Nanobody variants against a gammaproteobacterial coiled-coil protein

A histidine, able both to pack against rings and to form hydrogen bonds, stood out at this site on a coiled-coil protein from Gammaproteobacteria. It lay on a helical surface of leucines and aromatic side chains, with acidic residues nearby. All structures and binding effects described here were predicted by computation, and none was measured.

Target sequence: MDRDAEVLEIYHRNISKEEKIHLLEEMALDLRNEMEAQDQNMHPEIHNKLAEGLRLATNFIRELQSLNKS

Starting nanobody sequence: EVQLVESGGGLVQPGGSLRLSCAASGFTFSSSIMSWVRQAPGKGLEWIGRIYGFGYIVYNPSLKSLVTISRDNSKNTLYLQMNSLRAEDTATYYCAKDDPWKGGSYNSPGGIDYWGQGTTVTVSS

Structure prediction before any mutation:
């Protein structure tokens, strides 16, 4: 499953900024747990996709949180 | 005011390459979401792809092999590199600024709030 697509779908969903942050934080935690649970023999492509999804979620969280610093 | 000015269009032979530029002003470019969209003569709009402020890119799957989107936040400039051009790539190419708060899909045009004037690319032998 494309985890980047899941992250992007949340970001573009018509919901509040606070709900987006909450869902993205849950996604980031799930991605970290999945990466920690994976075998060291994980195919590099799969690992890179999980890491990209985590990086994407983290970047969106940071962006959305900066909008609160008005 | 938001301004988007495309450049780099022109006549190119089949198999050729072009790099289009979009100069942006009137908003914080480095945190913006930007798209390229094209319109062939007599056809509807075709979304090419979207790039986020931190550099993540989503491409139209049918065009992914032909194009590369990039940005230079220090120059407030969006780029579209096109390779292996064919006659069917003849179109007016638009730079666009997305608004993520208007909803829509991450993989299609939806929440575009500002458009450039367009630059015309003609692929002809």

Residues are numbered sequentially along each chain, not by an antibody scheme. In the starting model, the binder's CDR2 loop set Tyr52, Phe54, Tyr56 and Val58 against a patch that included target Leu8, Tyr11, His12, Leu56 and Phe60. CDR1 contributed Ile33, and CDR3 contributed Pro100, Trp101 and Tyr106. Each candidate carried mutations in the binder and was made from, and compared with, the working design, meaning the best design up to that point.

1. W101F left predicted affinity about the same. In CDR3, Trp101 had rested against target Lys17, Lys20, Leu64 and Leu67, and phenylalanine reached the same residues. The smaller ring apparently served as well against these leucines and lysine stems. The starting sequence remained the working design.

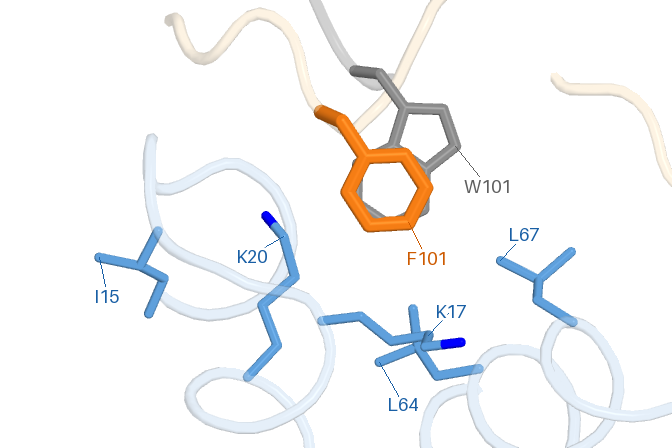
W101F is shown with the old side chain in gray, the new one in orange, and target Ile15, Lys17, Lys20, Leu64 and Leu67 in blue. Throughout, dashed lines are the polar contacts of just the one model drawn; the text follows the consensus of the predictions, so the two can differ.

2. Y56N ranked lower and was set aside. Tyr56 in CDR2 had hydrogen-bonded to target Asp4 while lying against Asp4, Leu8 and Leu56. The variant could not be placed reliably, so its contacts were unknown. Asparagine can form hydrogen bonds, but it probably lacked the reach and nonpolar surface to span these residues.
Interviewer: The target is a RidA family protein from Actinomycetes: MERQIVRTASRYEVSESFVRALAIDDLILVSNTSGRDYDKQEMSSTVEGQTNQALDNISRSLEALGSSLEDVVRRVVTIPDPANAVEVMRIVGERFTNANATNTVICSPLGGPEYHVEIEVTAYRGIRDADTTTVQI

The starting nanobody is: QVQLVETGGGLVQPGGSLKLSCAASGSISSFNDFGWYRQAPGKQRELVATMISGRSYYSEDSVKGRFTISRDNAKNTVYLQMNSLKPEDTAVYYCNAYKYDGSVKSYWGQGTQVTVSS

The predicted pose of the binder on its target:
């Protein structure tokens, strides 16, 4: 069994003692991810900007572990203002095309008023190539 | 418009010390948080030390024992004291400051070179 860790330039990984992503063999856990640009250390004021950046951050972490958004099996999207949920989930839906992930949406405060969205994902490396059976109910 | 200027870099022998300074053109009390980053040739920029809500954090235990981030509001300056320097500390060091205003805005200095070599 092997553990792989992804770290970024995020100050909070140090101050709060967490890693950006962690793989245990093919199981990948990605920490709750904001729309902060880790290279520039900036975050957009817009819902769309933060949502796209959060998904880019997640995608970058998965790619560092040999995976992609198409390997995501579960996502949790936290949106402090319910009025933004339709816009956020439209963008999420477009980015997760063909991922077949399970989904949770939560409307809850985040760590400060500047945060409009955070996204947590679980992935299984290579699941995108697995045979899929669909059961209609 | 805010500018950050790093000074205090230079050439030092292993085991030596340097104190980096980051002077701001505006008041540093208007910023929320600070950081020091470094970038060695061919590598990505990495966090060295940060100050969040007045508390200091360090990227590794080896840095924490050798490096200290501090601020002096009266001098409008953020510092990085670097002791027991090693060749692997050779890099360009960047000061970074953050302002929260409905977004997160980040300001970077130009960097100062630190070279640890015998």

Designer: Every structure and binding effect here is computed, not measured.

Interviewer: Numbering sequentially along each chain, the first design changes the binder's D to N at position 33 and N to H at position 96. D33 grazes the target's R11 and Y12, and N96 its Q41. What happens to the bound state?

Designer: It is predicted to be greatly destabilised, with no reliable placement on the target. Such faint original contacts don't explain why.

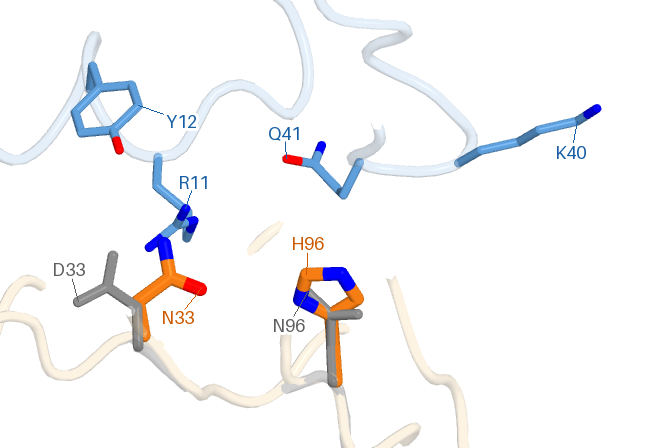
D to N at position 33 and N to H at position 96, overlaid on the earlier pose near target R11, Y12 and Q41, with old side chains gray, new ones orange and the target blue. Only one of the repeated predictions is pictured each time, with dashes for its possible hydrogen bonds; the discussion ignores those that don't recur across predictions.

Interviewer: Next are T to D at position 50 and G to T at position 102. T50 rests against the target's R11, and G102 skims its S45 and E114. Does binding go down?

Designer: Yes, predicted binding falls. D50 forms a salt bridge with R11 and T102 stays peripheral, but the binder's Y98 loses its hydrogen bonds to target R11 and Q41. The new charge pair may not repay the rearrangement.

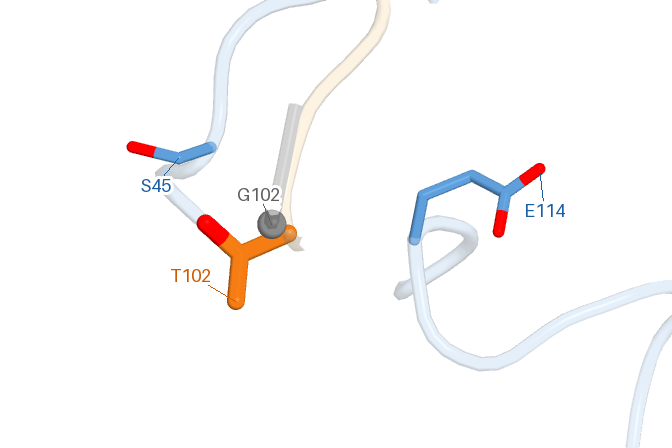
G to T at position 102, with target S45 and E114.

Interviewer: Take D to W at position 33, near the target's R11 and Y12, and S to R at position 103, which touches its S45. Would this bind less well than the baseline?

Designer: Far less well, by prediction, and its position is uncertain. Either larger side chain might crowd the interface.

*WORK REQUEST*. Search the entries for the word "less" and copy every line that has it.

*RESPONSE AREA*.
Interviewer: Take D to W at position 33, near the target's R11 and Y12, and S to R at position 103, which touches its S45. Would this bind less well than the baseline?
Designer: Far less well, by prediction, and its position is uncertain. Either larger side chain might crowd the interface.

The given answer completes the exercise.